La planificación económica del Gobierno para el próximo cuatrienio 2019-2022 prevé el equilibrio presupuestario al cierre del ejercicio de 2022, pero la Autoridad Independiente de Responsabilidad Fiscal (AIReF), en su evaluación del recién elaborado primer Plan de Estabilidad, ha estimado que, después de que se prorrogaran las cuentas públicas en 2018, las medidas ya adoptadas este año y el próximo, así como las que Sánchez prevé activar en 2020 –el anunciado paquete fiscal–, llegan a garantizar la reducción esperada del déficit público en el periodo 2019-2020, pero no serán suficientes para la rebaja del desequilibrio presupuestario proyectada por el Gobierno para la segunda mitad de la legislatura.
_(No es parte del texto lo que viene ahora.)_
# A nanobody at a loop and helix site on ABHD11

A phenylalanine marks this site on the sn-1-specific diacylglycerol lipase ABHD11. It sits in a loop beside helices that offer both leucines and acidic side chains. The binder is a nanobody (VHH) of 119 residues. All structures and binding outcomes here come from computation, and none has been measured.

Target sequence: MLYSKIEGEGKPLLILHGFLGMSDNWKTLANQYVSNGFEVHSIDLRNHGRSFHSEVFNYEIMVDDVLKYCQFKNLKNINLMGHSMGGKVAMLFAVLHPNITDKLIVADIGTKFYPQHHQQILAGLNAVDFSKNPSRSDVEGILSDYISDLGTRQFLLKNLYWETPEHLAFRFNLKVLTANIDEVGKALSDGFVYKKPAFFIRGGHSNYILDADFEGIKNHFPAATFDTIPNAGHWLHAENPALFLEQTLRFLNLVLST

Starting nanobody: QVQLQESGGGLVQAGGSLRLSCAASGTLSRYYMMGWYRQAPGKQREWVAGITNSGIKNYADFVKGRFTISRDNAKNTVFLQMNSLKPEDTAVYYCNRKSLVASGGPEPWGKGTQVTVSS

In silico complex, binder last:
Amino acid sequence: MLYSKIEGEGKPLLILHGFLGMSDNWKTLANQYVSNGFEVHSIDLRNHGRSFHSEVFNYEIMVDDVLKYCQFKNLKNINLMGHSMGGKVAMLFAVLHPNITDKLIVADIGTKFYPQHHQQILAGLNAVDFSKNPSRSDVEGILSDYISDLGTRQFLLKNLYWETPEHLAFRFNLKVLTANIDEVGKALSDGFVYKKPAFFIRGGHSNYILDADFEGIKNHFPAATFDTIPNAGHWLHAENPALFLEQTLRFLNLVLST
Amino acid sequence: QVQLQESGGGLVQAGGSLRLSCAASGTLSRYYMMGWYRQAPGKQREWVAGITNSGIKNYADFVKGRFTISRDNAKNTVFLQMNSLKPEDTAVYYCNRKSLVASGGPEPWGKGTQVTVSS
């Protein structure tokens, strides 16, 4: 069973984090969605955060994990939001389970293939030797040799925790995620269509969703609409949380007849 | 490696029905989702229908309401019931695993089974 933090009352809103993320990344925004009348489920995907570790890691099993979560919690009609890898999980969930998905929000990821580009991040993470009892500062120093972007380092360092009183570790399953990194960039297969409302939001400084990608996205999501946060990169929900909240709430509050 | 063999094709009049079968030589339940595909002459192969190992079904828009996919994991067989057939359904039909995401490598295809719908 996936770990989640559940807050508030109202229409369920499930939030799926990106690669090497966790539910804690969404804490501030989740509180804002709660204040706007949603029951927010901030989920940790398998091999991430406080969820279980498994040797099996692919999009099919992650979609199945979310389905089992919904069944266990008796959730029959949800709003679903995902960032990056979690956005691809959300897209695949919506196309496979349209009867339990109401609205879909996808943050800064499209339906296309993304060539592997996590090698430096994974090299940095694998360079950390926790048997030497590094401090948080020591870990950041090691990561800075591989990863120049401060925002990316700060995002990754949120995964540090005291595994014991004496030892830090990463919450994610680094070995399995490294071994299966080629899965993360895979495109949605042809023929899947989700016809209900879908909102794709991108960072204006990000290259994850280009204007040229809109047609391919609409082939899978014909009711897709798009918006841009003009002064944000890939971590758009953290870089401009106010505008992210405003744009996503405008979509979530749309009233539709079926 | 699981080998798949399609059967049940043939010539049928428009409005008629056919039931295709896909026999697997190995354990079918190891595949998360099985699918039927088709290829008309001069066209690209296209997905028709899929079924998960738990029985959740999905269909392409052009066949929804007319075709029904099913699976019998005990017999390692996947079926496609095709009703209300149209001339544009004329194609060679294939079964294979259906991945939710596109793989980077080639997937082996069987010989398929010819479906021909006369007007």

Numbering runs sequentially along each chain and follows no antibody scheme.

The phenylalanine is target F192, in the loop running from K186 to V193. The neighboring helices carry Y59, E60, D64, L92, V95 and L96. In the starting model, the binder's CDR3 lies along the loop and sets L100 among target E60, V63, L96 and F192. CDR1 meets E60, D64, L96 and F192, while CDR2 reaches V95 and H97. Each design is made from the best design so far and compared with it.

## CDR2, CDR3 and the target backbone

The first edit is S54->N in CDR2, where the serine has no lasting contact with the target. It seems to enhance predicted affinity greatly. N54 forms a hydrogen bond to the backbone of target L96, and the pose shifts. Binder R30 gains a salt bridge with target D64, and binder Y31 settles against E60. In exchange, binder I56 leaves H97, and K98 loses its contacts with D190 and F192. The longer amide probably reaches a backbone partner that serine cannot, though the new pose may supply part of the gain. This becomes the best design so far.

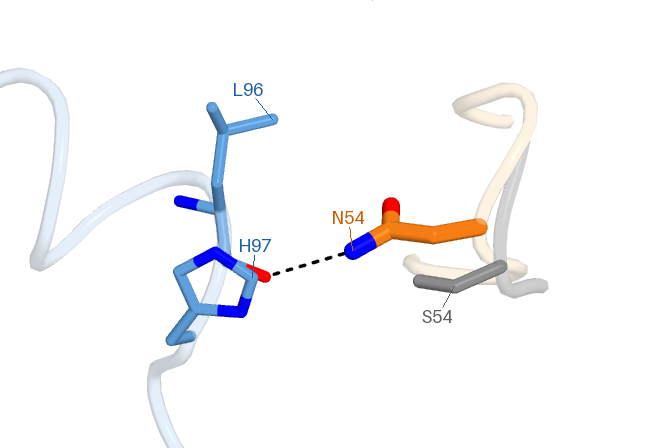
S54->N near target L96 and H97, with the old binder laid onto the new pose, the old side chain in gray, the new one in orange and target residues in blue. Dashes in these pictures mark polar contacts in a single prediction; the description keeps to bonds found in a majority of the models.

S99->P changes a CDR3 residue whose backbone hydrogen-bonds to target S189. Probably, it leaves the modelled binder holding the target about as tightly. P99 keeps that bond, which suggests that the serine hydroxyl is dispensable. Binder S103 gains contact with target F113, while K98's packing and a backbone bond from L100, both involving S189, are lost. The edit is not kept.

A partir de 2021 –opina la AIReF– cualquier bajada adicional deberá conseguirse a través de nuevas medidas. Este diagnóstico coincidiría con los temores que ha dado a entender Bruselas ante la situación actual española. Así las cosas, el Gobierno teme que la Comisión termine exigiendo nuevos ajustes, que podrían llegar a casi un punto del PIB (unos 10.000 millones de euros) en la segunda parte de la legislatura. Ello le crearía problemas al incrementarse la presión fiscal cerca de las próximas elecciones. Economía pretende eludir esta amenaza consignando en la actualización del Programa de Estabilidad 2019-2022 una «revisión integral» del gasto público «que afecta al conjunto de las Administraciones» con el fin de «detectar posibles ineficiencias». Se examinarán gastos por un importe total de unos 57.200 millones de euros, con el fin de conseguir un ajuste a la baja. Es muy dudoso que sólo la buena gestión permita sufragar la mejora del Estado de bienestar que se propone este Gobierno, aunque no está mal que se racionalice el gasto antes de incrementarlo. Los expertos creen que este rigor en la gestión puede facilitar, pero no resolver, el cumplimiento de los objetivos de convergencia, de forma que el gobierno, socialdemócrata y apoyado en PSOE y Podemos, deber ser consecuente con sus propuestas y no pretender hacer milagros: las políticas sociales que se propone aplicar son caras y deberá compatibilizar el beneficio político de aplicarlas con el coste de recaudar para financiarlas. Así funcionan estas democracias.